Mosad Mala Akhter looks at the camera, wearing a golden yellow hijab

Photo: Syed Naem

Mosad Mala Akhter, a community swimming instructor

Saving one of your own

Pre-school children are too small for these sessions though. So, to keep them safe in the mornings until they are ready to build their aquatic life skills, CIPRB have led on setting up community crèches, known as anchals. They’re run by ‘Maas’ – women from each community trained and dedicated to protect and educate local infants. Anchal Ma Jhorna Begum knows only too well how easily a young life could be lost to the water here.

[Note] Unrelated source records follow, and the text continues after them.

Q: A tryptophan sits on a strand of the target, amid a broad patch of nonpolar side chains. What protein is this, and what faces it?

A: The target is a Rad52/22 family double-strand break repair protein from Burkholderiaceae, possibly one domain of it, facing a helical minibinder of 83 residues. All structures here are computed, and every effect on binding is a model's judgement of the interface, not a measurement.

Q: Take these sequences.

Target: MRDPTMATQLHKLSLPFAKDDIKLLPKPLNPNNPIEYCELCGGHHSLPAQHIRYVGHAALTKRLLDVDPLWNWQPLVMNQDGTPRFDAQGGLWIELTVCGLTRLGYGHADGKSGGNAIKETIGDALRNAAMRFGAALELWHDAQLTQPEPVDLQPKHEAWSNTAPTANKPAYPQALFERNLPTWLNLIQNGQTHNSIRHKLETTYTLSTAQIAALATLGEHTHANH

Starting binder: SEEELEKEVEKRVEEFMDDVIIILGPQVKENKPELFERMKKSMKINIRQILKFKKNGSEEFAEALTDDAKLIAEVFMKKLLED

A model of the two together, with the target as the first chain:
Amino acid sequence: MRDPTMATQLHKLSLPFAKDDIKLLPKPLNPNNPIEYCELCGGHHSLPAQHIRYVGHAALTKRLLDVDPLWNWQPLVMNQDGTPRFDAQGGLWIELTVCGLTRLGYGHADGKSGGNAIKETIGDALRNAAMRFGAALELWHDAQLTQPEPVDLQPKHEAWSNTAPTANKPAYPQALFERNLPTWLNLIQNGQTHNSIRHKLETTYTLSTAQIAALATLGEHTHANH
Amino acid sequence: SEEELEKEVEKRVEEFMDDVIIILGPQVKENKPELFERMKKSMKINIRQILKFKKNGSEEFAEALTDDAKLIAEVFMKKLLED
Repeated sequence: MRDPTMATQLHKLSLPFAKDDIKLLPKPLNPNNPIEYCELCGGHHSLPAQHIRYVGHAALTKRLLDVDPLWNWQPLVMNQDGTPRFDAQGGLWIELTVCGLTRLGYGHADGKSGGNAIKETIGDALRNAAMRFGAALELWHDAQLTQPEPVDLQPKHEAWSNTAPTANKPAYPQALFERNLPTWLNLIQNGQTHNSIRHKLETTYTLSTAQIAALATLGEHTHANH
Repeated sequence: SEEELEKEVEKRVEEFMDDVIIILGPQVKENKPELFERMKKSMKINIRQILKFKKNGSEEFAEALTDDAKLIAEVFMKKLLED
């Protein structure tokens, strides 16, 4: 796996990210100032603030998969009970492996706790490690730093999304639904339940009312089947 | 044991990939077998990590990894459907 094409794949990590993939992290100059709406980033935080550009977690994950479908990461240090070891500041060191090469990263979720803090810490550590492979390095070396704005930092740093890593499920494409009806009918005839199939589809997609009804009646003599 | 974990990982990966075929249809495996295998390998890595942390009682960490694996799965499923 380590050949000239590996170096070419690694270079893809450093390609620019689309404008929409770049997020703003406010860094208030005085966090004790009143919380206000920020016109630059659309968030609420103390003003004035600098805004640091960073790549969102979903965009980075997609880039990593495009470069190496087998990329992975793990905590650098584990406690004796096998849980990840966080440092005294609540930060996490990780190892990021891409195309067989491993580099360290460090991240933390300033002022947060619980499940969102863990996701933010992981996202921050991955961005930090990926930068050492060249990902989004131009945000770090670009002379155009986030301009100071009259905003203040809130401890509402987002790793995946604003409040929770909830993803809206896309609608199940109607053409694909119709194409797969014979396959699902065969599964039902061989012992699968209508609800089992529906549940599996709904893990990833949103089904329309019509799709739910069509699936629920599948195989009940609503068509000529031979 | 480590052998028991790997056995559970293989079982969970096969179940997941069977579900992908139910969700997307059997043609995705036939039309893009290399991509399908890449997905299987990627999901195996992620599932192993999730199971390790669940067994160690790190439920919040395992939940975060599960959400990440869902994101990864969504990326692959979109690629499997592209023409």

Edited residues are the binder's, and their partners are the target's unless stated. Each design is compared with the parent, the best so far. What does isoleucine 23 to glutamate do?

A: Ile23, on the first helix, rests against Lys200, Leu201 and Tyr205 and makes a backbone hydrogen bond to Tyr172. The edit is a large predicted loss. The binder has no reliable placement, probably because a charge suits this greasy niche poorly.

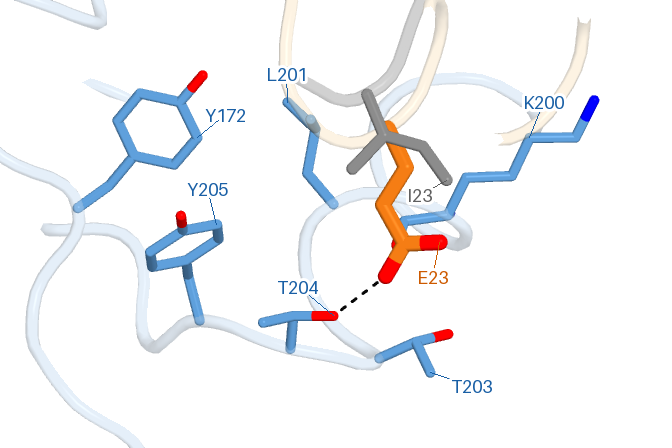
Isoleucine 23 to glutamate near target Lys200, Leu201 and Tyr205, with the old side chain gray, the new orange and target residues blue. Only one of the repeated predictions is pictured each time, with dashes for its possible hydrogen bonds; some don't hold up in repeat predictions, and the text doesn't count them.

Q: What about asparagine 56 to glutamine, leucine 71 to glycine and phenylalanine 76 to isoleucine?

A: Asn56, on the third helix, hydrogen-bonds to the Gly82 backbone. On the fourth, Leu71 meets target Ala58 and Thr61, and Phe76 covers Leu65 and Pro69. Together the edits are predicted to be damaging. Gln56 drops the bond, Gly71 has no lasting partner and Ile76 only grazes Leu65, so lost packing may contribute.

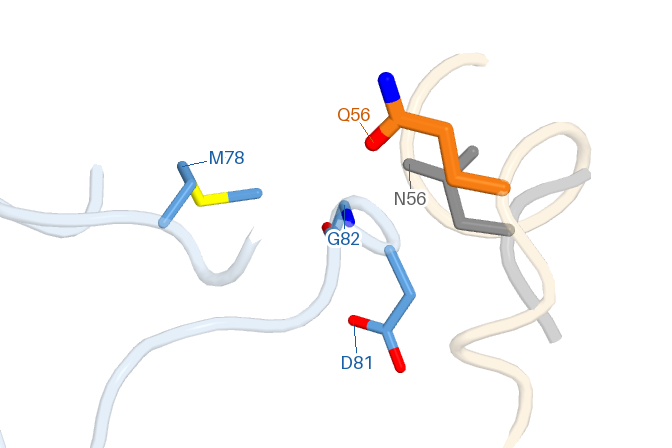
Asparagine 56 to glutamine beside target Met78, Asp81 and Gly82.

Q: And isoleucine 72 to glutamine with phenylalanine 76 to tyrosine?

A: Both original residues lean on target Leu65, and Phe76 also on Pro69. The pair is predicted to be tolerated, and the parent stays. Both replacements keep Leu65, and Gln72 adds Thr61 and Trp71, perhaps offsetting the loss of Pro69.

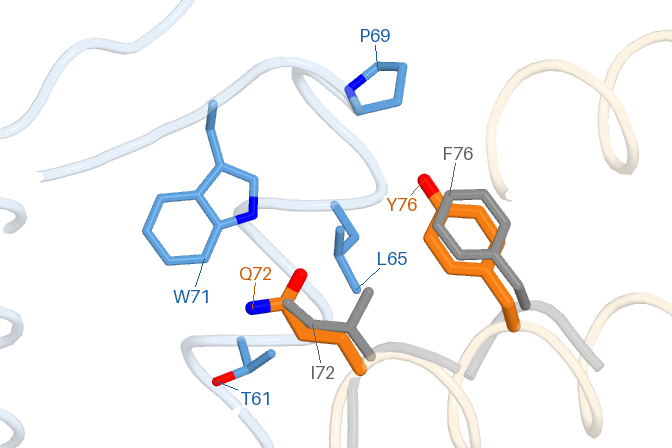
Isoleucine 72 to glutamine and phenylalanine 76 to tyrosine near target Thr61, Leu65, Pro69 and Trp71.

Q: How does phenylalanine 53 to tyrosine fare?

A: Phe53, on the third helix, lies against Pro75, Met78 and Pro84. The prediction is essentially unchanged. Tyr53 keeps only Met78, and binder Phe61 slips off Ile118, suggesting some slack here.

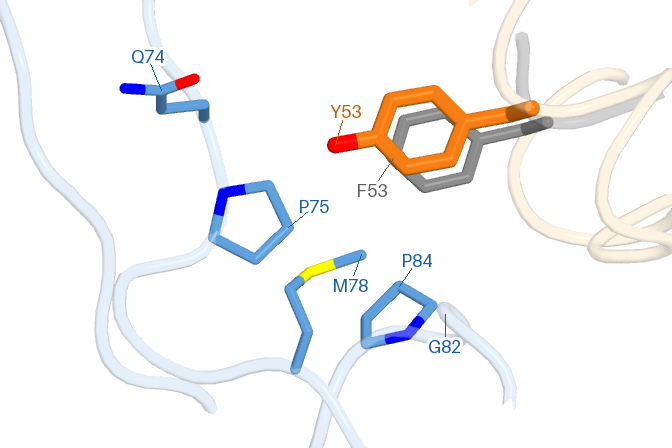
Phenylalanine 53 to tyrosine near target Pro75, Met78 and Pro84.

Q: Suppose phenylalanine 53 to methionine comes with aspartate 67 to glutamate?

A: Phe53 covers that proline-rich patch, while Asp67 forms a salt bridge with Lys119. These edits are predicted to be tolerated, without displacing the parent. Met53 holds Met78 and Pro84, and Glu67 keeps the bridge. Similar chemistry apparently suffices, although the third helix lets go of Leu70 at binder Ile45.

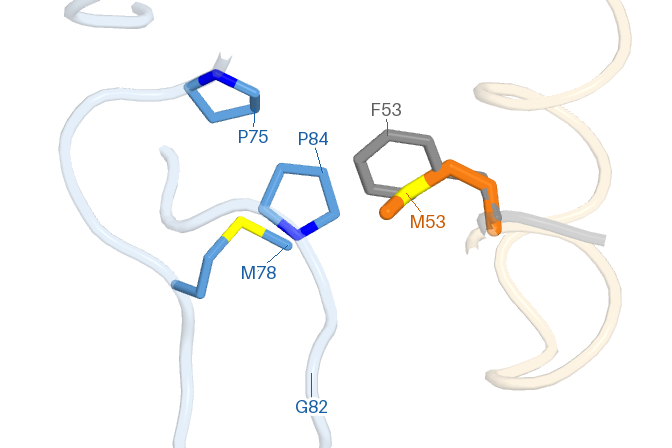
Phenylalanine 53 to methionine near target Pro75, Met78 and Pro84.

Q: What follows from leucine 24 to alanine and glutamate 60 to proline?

Jhorna’s son Robiul was staying home with his younger brother Yasin one day when Yasin went missing. After a frantic search, Yasin’s shoe was spotted in a nearby pond. Jhorna’s husband jumped in and pulled the unconscious child onto land.

Jhorma holds her young son Yasin, while her older son Robiul stands next to them

Photo: Syed Naem

Jhorma, with her children Yasin and Robiul

That’s when Jhorna recalled the vital training she had received as part of her involvement with the Anchal project.

‘I checked but there was no sign of breathing,’ she recalls. ‘I lay him down and breathed through the mouth. After three attempts at breathing through the mouth, the child showed a small move in the body. When I kept doing the same, the child regained conscious. I saved my child. The only reason I could save my child as I was working with CIPRB. I say thank you to everyone.’

A CPR dummy and leaflets arranged on an orange floor

Photo: Syed Naem

Shamsun Nahar's teaching tools

Jhorna’s first responder training was provided at a small regional CIPRB office in the nearby town of Kalapara. The smile of hard-working trainer Shamsun Nahar is familiar to thousands – in fact, she has trained more than 19,000 people in first aid.

‘I have given training to people all over Bangladesh,’ she explains. ‘After receiving the training, they benefited their family [by sharing it] as well as the surrounding community. I feel proud about this fact. When I hear that an Anchal Ma took training from me and was able to save someone’s life, I get emotional. I can feel I contributed something good for society.’

A woman wearing glasses and a blue floral hijab looks at the camera

Photo: Syed Naem

Shamsun Nahar, who has trained more than 19,000 people in first aid

The team behind the lives saved

Now the CIPRB team are confident that, the next time drowning rates are researched in Bangladesh, the figures will be much lower. Still desperately tragic – but decreasing. 

Thousands of children who might never have even reached their teens without these interventions will live on.

It’s thanks to the organisations who have worked together to support the charity’s interventions – including the Isle of Man Government, UK Aid Match, The Lifeboat Fund, the Princess Charlene of Monaco Foundation, and the RNLI. And none of it would have been possible without people like Mala, Jhorna and Nahar: women determined to make a lifesaving difference in their own communities. 

The RNLI is working with global leaders, public health organisations and at-risk communities to help turn the tide on global drowning problem. Together, we can make a difference.